International career
- 1999: Venezuela U15
- 2001: Venezuela U17
- 2002: Venezuela U20

= Jorge Casanova (footballer, born 1984) =

Venezuelan soccer midfielder

Jorge Francisco Casanova Canchila (born July 6, 1984) is a retired Venezuelan soccer midfielder.

==Biography==

He Arrived in Caracas FC in 2001 to form part of the Youth Club, where he was three times Championship in the U-20 category in the years 2001–2002, 2002–2003 and 2003–2004.

His professional debut in the first Division was on January 9, 2005, in a match against Carabobo F.C., where he played about 71 minutes being the Man of Match for his good performance. Thereafter formed part of the senior team of Caracas FC which won two Championships of the Venezuelan Football League.

He also was the author of the first goal in the opening game of the stadium Cocodrilos Sport Park against Bolívar FC from Bolivia.

In the 2008 Casanova had his first experience abroad with the KF Elbasani of the first division of Albania, where he signed a contract for six months. During his internship in Europe, Jorge scored a hattrick in a game of the Albanian Cup.

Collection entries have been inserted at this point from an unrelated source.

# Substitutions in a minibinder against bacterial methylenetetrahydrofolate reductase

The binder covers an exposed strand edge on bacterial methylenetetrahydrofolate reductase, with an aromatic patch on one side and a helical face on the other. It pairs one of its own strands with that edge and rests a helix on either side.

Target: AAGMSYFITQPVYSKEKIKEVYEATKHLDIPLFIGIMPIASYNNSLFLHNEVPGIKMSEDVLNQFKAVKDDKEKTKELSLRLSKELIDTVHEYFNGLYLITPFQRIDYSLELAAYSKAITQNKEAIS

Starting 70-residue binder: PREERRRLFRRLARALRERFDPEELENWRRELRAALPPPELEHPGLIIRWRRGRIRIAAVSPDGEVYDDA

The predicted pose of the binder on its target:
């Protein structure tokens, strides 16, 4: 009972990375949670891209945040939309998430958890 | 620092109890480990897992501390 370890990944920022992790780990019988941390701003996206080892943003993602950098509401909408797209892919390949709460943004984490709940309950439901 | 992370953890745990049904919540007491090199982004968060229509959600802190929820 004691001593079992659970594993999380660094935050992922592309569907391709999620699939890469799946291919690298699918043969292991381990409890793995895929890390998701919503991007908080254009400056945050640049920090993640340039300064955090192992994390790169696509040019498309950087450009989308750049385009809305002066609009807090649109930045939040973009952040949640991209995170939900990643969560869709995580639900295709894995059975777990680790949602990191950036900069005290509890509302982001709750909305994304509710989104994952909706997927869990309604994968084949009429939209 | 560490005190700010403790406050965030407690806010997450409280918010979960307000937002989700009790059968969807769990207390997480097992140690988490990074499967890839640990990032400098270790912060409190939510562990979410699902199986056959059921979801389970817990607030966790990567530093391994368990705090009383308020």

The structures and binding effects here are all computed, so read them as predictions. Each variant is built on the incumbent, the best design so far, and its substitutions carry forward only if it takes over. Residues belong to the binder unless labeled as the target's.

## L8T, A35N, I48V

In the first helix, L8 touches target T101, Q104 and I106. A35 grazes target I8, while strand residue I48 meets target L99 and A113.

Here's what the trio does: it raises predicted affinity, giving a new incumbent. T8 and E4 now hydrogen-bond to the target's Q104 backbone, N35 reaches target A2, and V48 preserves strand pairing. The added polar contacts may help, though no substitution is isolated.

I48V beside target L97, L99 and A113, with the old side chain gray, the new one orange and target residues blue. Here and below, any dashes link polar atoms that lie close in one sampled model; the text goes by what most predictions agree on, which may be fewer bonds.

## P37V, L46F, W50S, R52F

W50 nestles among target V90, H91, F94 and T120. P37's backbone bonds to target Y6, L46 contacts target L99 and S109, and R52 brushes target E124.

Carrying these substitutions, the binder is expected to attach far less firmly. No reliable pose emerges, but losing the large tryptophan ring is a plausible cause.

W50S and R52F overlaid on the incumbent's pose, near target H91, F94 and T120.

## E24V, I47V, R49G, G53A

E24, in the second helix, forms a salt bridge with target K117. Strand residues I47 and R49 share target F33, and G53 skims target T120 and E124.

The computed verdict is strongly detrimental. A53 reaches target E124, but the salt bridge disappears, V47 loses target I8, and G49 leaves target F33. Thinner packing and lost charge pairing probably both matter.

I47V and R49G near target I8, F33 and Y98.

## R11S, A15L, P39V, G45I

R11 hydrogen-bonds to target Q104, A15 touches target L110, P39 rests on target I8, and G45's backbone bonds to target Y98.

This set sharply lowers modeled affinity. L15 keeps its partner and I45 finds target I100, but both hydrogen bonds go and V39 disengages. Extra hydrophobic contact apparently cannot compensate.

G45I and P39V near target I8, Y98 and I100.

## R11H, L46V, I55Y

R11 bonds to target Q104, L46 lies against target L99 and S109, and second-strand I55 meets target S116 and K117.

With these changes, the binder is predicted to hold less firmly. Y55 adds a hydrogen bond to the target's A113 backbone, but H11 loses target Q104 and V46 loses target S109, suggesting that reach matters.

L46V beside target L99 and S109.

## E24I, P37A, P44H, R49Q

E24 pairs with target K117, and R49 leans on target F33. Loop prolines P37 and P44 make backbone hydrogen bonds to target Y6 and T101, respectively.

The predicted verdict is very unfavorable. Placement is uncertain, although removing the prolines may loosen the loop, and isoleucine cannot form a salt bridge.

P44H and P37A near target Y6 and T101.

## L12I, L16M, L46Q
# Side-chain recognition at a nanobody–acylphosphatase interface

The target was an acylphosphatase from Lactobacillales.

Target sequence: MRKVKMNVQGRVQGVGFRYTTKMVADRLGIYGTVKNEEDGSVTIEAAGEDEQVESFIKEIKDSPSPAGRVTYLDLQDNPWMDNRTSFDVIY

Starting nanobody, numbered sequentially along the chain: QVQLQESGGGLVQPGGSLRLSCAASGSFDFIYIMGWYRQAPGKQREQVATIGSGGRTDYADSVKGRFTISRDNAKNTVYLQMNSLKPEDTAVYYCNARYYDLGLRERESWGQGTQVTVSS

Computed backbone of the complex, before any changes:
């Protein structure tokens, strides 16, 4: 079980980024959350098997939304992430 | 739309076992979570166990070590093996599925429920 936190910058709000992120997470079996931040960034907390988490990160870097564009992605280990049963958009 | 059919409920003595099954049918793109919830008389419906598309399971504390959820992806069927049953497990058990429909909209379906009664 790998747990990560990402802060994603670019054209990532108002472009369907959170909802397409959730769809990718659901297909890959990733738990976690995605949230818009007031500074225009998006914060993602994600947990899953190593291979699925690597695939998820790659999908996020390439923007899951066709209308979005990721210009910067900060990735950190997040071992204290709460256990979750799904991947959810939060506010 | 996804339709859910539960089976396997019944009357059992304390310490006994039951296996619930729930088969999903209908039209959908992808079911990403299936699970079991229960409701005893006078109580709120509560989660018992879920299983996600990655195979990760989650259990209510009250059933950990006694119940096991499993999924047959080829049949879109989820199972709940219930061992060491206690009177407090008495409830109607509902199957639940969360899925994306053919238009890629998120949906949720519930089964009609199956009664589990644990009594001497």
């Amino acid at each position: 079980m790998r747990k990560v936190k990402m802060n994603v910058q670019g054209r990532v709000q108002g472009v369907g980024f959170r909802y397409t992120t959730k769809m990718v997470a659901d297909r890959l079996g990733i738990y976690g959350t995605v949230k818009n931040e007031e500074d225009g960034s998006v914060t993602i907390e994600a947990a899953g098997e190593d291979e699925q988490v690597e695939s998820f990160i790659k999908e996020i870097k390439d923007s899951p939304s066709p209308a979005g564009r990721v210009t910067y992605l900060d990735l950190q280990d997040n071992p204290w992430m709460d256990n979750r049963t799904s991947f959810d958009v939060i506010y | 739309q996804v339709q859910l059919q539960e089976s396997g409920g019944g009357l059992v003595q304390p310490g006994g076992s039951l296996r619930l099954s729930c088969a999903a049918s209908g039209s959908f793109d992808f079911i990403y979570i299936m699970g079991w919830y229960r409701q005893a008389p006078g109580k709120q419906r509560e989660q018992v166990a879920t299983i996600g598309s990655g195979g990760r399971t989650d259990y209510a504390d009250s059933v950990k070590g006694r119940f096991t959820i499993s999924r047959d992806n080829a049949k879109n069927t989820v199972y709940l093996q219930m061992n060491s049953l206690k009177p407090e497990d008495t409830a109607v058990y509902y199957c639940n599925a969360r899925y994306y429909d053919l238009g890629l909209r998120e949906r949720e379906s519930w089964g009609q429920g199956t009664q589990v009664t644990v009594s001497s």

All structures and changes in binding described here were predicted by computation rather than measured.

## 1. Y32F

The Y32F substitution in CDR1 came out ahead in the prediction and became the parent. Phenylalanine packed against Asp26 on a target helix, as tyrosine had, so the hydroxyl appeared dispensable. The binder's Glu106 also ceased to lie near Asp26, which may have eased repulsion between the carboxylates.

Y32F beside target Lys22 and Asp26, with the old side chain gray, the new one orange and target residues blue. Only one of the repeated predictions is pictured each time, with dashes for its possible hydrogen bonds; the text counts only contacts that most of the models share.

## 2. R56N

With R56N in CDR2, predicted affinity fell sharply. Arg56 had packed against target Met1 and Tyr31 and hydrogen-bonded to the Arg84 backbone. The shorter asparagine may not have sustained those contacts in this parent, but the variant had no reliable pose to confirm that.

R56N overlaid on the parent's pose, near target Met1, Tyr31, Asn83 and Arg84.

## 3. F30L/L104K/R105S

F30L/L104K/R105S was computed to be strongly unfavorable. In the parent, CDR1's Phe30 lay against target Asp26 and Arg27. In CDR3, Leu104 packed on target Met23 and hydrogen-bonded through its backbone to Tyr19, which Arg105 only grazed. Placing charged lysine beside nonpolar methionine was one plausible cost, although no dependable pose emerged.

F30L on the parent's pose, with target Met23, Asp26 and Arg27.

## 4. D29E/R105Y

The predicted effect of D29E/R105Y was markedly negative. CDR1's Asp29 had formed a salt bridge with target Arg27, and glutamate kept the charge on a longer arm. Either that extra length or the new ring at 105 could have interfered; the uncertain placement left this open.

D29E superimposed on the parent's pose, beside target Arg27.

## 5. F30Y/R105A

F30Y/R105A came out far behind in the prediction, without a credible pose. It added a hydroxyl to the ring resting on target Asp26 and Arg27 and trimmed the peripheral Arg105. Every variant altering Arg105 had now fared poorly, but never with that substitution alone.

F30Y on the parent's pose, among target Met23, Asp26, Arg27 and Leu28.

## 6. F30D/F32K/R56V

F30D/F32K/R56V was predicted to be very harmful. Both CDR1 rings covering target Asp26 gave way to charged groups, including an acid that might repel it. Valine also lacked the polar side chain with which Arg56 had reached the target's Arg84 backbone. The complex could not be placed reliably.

In January 2009, Jorge returns to Venezuela where he sign a contract with Deportivo Táchira. Since his arrival at the black and yellow team, Jorge had an outstanding performance both the local tournament and the Copa Libertadores 2009, which earned him to extend his contract for two more years with Deportivo Táchira.

==Honours==

- 4th. Place Southamerican U-17. (Perú, 2001)
- Three times Championship : Caracas Fútbol Club "Campeonato Nacional U-20". (2001–2002, 2002–2003, 2003–2004).
- Two times Championship : Caracas Fútbol Club "Campeonato Profesional de Fúbol Venezolano". (2005–2006, 2006–2007).
- 2nd. Place : Caracas Fútbol Club "Campeonato Profesional de Fútbol Venezolano". (2004–2005, 2007–2008).
- Copa Libertadores: 2005, 2006, 2008, 2009.
- Copa Panamericana Directv. Phoenix, Arizona. (EEUU, 2007).
- 2nd. Place : Deportivo Táchira "Torneo Clausura 2009".
- Champion : Deportivo Táchira "Torneo Apertura 2009".
- 2nd. Place : Deportivo Táchira "Campeonato Profesional de Fútbol Venezolano". (2009–2010)
- Champion : Deportivo Táchira "Torneo Apertura 2010".
- Champion : Deportivo Táchira "Campeonato Profesional de Fúbol Venezolano". (2010–2011)
- 3rd. Place : Deportivo Petare "Torneo Apertura 2011".